In medieval times a proper feast was an extravagant affair, with immoderate servings of food and beverages, entertainment, dancing, and minimal place settings. Unlike the formal table settings prevalent today, there were no forks, and guests ate with a knife and a spoon, which they were expected to bring to the table themselves. If they wanted to consume the proffered beverages, they were expected to bring their own drinking vessel as well. Most were of wood, which prevented breakage when things got out of hand, as it often did.

A medieval feast varied depending on the nation and the regions of some nations. Southern French customs and cuisine had more in common with Spain than with those of Paris. Brittany was closer to the customs of the British across the Channel than it was of Paris. One thing all large medieval feasts had in common was the large number of servants required to properly host one, and to care for the guests conveyances as they dined and drank, which often went on for days at a time. Compliance with the Church calendar was another consideration when planning menus, as was of course the season of the year.

Roast Peacock dressed in its feathers was a common dish during medieval feasts and banquets, appreciated for its showy display. Wikimedia

Here are ten customs of the medieval age which should be followed when planning a proper medieval feast.

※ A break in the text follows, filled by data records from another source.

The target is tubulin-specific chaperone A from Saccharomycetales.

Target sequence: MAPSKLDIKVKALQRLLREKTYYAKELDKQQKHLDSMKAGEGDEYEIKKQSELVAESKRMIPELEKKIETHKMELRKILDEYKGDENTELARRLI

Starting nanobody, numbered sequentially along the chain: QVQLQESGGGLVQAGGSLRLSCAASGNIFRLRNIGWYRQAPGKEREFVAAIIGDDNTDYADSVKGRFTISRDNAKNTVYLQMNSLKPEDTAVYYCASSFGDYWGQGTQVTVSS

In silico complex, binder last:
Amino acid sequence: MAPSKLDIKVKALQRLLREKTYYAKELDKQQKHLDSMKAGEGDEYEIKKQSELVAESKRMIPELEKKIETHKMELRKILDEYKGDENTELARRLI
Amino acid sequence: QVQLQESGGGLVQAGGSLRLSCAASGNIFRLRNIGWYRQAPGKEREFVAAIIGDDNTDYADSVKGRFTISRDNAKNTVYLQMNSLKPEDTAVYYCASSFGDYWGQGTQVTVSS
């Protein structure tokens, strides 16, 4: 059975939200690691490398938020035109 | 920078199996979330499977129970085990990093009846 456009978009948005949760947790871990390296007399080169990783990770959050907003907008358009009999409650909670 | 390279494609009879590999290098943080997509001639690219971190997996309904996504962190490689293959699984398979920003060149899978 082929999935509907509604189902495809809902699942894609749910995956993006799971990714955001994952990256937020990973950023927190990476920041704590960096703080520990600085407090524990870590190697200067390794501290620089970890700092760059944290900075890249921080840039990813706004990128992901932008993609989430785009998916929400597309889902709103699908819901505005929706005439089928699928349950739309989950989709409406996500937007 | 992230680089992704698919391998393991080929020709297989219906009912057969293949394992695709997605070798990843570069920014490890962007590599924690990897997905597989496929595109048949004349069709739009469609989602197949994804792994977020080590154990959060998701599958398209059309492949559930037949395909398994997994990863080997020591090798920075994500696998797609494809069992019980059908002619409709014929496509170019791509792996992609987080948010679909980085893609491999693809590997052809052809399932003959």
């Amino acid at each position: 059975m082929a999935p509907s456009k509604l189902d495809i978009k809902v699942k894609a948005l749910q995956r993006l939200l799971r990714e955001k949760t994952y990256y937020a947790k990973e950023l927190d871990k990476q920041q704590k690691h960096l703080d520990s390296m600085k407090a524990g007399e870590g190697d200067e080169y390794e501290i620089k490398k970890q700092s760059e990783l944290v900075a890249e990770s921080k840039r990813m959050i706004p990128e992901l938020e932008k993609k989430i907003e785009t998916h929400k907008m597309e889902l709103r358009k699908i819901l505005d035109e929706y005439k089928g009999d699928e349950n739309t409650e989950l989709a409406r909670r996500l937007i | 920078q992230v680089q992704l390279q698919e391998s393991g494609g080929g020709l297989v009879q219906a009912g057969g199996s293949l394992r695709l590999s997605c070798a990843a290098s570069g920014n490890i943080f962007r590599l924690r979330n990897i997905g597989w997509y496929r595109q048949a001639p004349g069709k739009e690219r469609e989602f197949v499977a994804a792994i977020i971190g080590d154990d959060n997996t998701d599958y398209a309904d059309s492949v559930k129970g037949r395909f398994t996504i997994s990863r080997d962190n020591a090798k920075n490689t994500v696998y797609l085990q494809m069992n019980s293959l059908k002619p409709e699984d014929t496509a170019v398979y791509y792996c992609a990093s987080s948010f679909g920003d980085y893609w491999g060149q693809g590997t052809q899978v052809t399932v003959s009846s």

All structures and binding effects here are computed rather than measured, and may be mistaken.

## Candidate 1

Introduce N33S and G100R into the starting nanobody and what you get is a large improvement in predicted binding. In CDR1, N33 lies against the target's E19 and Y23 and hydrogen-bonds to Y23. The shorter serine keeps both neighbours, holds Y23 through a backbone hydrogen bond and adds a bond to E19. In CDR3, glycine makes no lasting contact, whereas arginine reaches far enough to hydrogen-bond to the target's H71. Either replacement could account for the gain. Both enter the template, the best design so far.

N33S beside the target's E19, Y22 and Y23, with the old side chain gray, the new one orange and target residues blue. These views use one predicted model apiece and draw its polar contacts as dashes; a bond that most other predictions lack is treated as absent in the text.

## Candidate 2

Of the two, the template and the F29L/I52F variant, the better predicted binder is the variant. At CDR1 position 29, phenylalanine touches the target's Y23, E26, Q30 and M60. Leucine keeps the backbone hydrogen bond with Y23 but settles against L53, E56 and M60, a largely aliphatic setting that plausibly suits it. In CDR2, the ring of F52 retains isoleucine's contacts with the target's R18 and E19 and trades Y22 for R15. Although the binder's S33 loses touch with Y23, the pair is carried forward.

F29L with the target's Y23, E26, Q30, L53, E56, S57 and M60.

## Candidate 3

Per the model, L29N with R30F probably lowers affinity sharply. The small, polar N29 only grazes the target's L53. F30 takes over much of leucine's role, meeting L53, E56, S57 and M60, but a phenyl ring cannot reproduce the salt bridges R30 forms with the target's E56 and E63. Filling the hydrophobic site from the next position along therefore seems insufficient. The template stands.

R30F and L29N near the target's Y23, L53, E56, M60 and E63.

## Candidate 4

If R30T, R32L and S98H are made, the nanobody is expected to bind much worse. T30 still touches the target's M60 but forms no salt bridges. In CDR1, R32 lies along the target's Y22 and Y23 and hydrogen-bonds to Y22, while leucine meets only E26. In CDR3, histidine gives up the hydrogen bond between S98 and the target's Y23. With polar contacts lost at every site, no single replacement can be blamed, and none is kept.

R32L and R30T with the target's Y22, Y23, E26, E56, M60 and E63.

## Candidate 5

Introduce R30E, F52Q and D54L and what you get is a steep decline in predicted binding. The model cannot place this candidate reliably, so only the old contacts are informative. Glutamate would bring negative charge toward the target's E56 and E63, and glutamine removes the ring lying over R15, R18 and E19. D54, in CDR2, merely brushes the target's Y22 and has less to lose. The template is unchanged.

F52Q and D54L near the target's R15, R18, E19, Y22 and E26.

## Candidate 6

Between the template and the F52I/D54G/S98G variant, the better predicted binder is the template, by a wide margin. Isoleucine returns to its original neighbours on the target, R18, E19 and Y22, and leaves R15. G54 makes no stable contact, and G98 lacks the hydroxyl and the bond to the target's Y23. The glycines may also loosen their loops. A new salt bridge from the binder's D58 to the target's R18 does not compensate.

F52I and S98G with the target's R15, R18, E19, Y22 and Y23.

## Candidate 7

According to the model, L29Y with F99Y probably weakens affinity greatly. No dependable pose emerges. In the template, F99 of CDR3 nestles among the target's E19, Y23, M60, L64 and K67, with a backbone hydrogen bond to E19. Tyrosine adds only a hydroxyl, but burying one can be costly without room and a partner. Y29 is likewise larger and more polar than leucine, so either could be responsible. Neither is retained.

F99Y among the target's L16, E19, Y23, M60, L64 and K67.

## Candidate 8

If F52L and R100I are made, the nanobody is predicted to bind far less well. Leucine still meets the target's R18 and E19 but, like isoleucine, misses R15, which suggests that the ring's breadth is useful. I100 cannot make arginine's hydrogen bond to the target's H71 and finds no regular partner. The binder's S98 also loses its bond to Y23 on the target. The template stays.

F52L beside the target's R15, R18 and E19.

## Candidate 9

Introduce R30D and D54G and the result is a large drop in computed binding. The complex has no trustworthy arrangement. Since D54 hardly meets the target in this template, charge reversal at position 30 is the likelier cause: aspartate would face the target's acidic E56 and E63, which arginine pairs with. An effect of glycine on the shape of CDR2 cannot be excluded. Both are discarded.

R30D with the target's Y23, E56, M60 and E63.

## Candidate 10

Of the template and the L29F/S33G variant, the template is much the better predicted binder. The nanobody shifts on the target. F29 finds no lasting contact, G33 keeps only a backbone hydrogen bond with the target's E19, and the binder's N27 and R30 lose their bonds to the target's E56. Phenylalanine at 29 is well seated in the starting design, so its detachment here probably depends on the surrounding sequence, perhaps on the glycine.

A French banquet at which the host appears to be dining with two women and the guests seem to be all male. Wikimedia

Treating and serving the guests

When the Lord of the Manor determined to host a feast invitations were of course sent out, delivered by servants, to those it pleased him to beckon. These were not necessarily all of the higher classes. Tenants of his lordship’s estates were often welcomed to the Great House, but seated according to their lower class standing. A guest’s rank in class could be ascertained by the distance from which they were seated from his Lordship’s table, or in the case of a single table (which was rare) the distance from his host’s chair.

The fork had not yet made its appearance, and the only dining utensils used at table were the knife and spoon. They were not found at the table, but brought to the table by the guest, along with a drinking vessel. Spoons were nearly always made of wood, as were the drinking vessels, although his Lordship and favored guests sometimes drank from pewter mugs, or even vessels made of gold or silver. Knives were used to both cut some foods and to convey them to the mouth, thus they had to be both sharp and carefully used.

His Lordship and those guests who were in his opinion worthy to sit at his table were placed in a position where they were in clear view during the dining, usually on a raised dais. At least one, and often two or three tables were arranged perpendicular to his elevated seat, with guests sitting on only one side of the tables, the other remaining open for ease of access by the servants. The guests were arranged in groups called messes, and each mess would share from some of the foods brought to table, such as one roast per mess, or one beef pie for the group.

The number of servants was of necessity greater than the number of guests, as all diners were required to wait until his Lordship took his first bite or sip of each course before starting on their own. In like manner, no person took their seat at the table until his Lordship was comfortably seated at his place. If he rose during the course of the meal, unless he ordered otherwise, all the diners were expected to rise as well. His Lordship was of course the first served, and since he likely had no desire to see whatever had been placed before him grow cold, he needed sufficient servants to ensure that all his guests were served quickly. It was considered improper for anyone, including the Lord of the Manor, to begin eating before all were served.

In medieval feast was not divided into courses in the same manner as formal dining today, with an appetizer course, a soup course, and so on. There were different courses served and a lull between them, during which the table was prepared for the succeeding course and the guests were entertained with music, or by dancers which were more acrobats than ballet performers. A feast in France might have seven or more courses, each consisting of several dishes presented to each of the messes at table. In Britain there were more likely to be three.